─── STORED DATA ───
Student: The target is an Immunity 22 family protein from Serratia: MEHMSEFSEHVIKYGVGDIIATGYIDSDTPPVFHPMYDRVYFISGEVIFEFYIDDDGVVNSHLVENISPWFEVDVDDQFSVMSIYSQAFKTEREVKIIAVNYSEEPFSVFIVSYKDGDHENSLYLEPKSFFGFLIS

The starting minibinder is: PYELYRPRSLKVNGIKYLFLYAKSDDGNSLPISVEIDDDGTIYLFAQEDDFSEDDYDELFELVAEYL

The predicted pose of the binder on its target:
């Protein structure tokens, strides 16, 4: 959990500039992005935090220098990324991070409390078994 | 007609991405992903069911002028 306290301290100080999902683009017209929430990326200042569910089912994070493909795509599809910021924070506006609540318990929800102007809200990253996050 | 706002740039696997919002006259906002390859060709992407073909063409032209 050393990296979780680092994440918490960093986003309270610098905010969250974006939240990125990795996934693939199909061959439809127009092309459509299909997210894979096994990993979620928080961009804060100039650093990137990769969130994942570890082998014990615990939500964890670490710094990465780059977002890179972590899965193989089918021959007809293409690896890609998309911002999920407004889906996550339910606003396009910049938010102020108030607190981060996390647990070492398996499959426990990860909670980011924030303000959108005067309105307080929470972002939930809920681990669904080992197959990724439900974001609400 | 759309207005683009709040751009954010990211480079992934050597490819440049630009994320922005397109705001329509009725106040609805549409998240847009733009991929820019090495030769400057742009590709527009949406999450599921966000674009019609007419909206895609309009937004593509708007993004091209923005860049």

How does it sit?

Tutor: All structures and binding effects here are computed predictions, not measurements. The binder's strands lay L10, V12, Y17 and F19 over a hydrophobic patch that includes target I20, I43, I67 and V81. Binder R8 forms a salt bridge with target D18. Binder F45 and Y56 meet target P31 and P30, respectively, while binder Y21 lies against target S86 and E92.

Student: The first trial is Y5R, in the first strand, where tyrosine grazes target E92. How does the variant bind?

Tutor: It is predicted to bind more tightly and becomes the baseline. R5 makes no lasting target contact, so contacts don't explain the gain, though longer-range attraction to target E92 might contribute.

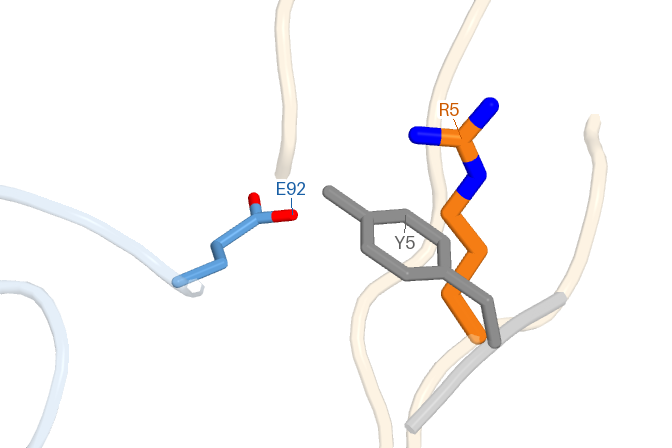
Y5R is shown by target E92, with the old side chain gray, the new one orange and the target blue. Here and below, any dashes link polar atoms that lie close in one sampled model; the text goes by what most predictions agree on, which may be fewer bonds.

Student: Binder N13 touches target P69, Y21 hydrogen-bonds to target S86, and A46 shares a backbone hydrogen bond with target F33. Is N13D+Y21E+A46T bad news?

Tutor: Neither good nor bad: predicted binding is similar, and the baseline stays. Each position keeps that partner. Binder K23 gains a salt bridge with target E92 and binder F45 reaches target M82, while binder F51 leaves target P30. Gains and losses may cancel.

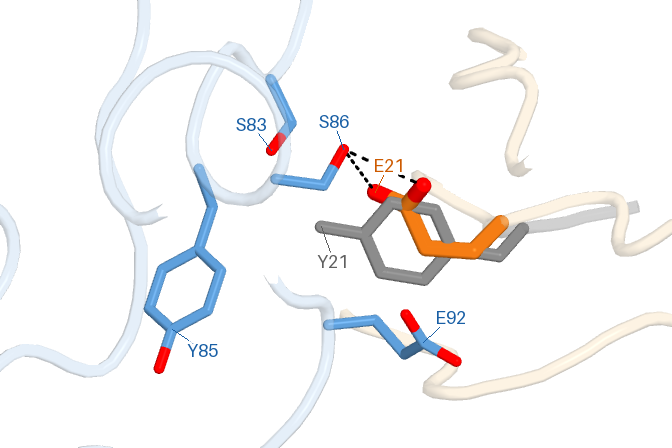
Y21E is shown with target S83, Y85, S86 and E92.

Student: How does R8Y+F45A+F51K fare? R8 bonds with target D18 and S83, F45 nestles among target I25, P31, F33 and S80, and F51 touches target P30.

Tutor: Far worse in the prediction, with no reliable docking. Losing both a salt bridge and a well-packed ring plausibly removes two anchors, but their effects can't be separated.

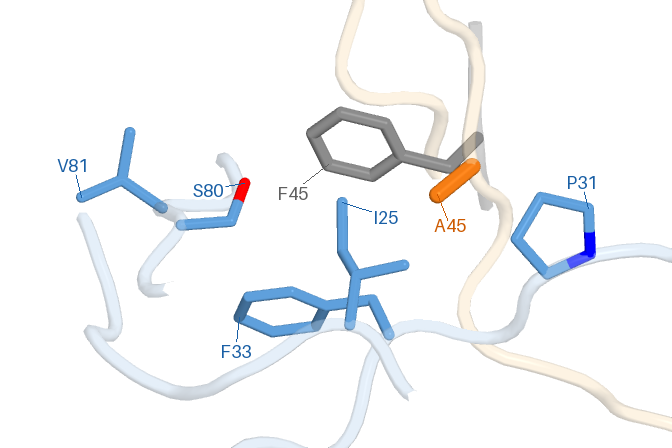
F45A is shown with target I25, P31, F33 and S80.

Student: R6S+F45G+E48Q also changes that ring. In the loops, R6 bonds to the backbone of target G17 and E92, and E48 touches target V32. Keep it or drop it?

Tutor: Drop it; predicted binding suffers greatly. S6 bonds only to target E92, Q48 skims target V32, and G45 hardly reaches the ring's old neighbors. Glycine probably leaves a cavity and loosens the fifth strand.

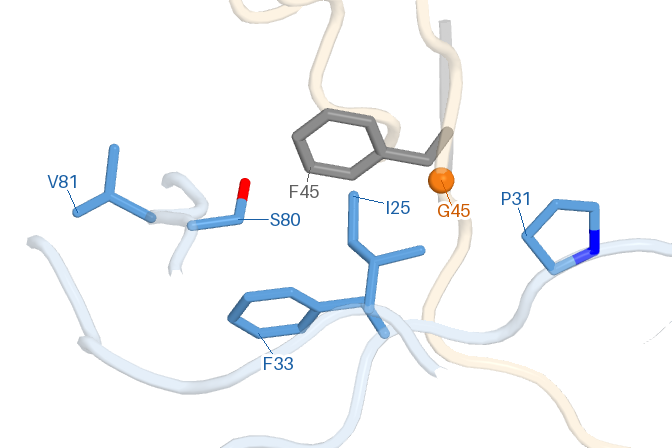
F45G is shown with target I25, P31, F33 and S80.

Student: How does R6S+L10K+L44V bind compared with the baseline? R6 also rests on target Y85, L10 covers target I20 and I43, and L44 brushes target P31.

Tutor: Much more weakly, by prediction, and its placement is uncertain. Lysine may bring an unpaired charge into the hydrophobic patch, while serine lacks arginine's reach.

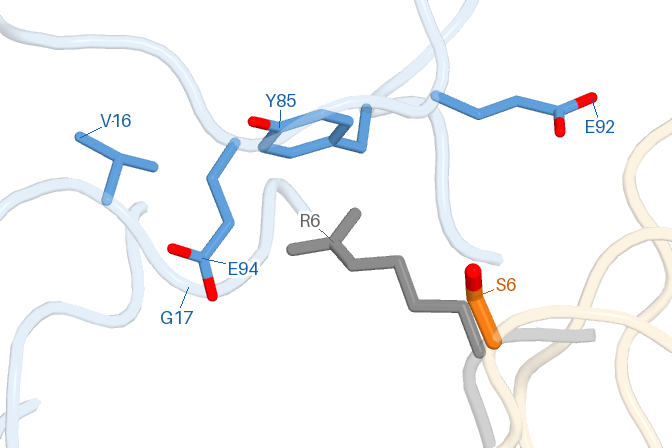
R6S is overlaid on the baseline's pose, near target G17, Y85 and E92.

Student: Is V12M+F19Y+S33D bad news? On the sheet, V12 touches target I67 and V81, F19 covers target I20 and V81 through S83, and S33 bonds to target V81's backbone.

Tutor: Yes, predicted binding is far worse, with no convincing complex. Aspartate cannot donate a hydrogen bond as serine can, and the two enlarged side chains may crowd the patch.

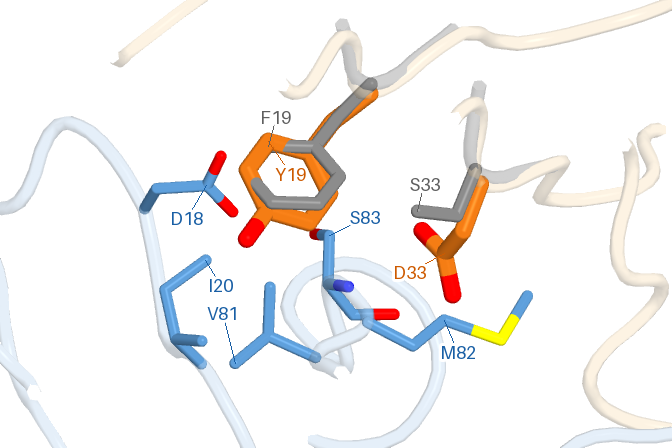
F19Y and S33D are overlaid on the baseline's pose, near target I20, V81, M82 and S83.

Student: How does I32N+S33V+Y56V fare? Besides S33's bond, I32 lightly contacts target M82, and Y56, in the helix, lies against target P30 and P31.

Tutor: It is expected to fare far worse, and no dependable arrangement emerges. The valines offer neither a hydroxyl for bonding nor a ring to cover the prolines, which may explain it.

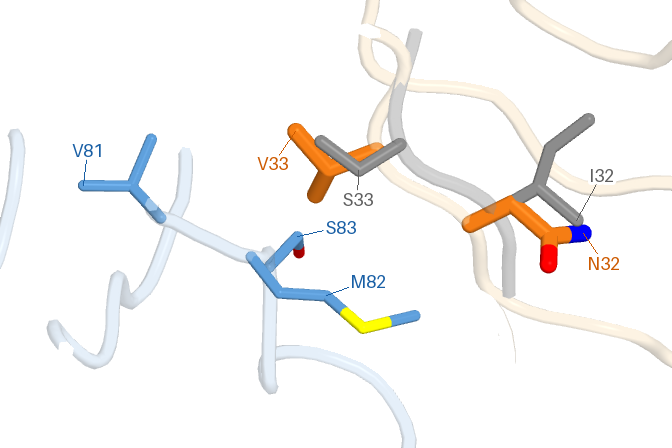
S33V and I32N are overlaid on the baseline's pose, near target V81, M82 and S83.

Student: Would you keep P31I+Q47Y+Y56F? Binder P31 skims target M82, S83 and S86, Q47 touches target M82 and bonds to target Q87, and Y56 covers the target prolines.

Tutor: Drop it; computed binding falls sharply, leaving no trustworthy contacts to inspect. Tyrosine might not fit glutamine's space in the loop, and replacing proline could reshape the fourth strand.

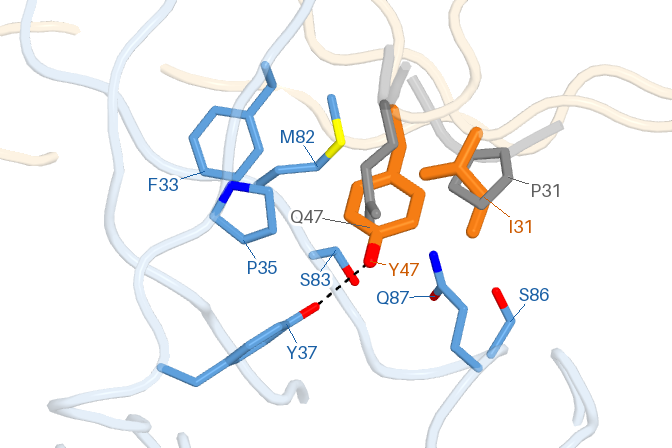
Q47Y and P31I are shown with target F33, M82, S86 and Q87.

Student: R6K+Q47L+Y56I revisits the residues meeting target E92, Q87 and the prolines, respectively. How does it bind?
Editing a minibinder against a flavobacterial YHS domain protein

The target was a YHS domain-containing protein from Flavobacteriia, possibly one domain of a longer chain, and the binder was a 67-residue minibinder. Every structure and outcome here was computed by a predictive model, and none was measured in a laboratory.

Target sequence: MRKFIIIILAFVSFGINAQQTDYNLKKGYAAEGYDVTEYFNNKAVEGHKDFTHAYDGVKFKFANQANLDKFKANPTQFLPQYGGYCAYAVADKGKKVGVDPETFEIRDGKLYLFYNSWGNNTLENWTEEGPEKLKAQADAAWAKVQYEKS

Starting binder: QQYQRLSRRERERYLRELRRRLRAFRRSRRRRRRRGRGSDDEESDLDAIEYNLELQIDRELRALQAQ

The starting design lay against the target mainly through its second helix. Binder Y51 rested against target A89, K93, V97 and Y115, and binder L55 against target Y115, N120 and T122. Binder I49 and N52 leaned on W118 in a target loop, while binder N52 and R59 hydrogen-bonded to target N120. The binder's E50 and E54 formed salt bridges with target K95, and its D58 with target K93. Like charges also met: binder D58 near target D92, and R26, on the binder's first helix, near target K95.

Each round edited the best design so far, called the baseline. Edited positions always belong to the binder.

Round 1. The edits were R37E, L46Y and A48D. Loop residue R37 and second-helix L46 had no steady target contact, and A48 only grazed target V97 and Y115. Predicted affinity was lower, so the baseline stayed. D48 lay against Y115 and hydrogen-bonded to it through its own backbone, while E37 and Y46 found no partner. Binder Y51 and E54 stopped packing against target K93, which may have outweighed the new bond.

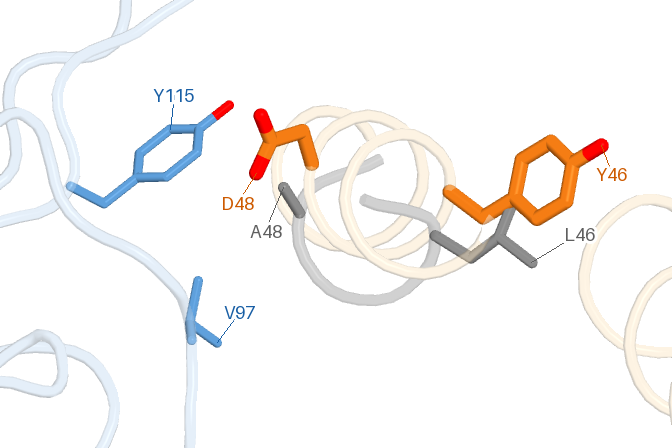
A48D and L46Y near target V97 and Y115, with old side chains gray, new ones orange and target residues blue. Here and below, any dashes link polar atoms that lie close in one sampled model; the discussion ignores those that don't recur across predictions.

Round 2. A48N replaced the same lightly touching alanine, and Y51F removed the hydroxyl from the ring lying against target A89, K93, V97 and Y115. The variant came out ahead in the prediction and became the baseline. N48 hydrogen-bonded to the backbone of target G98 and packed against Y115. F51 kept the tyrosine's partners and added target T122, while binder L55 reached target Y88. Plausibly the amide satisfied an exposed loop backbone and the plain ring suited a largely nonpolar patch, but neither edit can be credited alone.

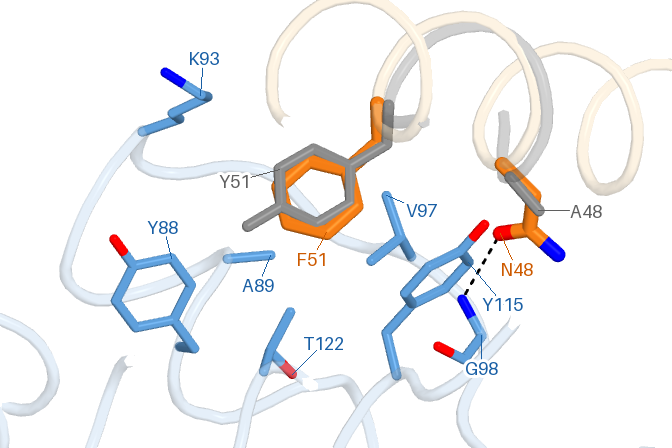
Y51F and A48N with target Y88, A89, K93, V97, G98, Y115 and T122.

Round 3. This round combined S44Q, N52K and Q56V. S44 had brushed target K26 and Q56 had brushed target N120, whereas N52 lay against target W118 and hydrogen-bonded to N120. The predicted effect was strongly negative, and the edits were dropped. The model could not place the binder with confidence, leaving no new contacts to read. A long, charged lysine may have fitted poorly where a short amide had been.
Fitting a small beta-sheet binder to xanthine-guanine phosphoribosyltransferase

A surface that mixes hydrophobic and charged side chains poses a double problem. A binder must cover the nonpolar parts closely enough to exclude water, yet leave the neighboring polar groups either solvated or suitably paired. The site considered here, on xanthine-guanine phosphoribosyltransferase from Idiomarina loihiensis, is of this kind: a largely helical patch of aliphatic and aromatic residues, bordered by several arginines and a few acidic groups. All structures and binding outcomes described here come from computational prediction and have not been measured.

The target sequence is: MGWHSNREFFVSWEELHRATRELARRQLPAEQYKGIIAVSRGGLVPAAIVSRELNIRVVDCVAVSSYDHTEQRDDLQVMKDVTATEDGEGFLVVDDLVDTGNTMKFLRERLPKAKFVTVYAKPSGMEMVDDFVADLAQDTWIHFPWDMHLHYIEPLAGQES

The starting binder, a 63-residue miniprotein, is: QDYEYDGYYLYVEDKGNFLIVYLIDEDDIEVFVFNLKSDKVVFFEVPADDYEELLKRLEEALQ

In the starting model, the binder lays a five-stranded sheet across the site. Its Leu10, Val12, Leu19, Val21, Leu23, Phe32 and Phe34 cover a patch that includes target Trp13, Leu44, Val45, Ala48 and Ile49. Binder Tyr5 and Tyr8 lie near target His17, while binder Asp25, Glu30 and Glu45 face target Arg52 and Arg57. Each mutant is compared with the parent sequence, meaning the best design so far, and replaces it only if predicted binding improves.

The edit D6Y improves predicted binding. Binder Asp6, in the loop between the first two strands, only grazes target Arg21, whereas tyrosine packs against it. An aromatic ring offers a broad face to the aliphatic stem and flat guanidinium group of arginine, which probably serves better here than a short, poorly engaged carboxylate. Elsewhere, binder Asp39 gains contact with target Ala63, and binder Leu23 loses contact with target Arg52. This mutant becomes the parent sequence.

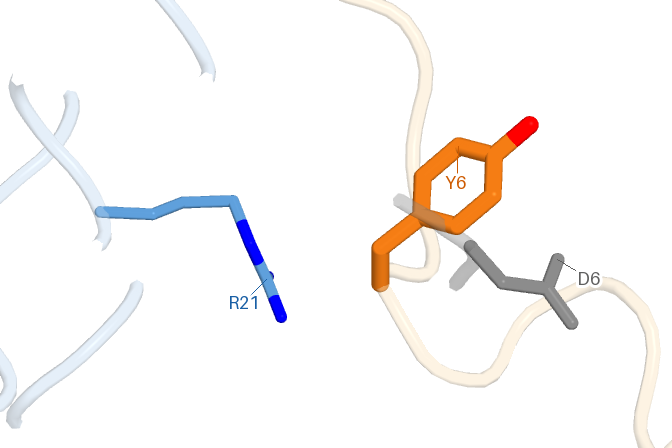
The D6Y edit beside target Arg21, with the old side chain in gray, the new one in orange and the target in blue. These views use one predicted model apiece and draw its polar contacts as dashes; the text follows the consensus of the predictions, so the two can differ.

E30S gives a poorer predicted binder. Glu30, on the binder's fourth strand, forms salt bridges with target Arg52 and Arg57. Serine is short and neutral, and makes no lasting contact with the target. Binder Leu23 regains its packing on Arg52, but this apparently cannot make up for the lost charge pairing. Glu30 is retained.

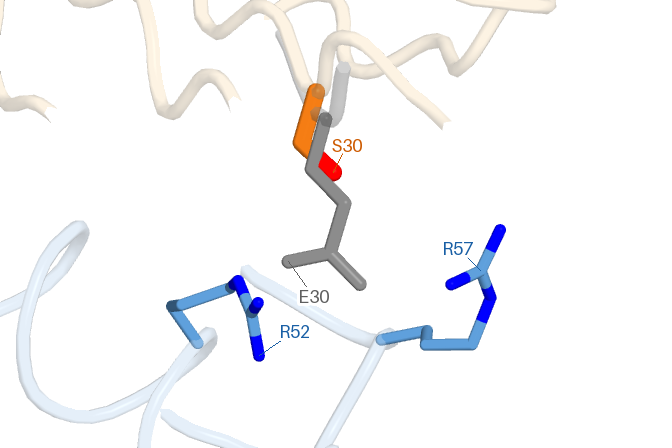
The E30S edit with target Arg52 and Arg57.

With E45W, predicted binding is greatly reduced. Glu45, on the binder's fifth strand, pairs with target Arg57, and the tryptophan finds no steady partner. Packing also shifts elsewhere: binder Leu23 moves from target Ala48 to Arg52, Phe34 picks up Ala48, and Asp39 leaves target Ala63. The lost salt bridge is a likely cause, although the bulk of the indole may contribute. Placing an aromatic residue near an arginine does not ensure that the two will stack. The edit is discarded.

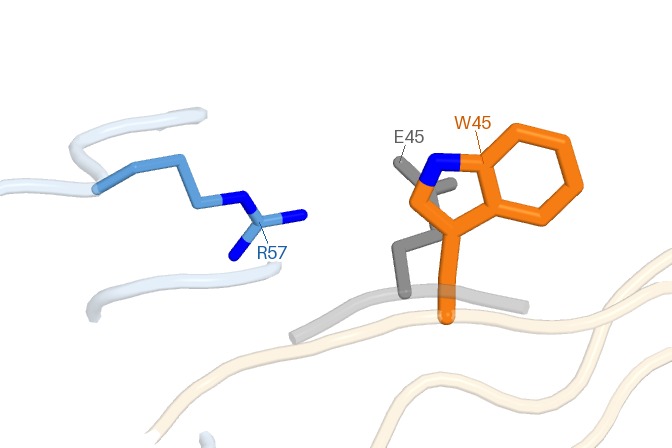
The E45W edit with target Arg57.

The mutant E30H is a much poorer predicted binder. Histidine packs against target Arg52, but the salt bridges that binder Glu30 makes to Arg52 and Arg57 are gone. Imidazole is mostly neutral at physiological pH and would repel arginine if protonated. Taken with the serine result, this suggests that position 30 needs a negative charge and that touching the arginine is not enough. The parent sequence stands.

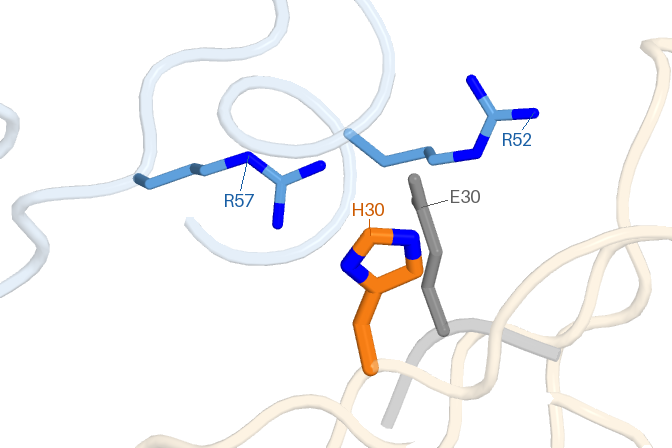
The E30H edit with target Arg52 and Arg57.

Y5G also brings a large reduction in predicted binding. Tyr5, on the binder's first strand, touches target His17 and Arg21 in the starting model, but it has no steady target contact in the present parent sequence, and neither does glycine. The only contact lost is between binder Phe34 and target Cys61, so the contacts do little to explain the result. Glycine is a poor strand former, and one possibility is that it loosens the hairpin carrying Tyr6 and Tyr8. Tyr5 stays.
───
▸ TASK DESCRIPTION
Only one stretch of the entries above is needed: the lines from the one containing "The E45W edit with target Arg57." through the one containing "The E30H edit with target Arg52 and Arg57.". Copy it exactly, without the pictures.

▸ OUTPUT FOR THIS TASK
The E45W edit with target Arg57.

The mutant E30H is a much poorer predicted binder. Histidine packs against target Arg52, but the salt bridges that binder Glu30 makes to Arg52 and Arg57 are gone. Imidazole is mostly neutral at physiological pH and would repel arginine if protonated. Taken with the serine result, this suggests that position 30 needs a negative charge and that touching the arginine is not enough. The parent sequence stands.

The E30H edit with target Arg52 and Arg57.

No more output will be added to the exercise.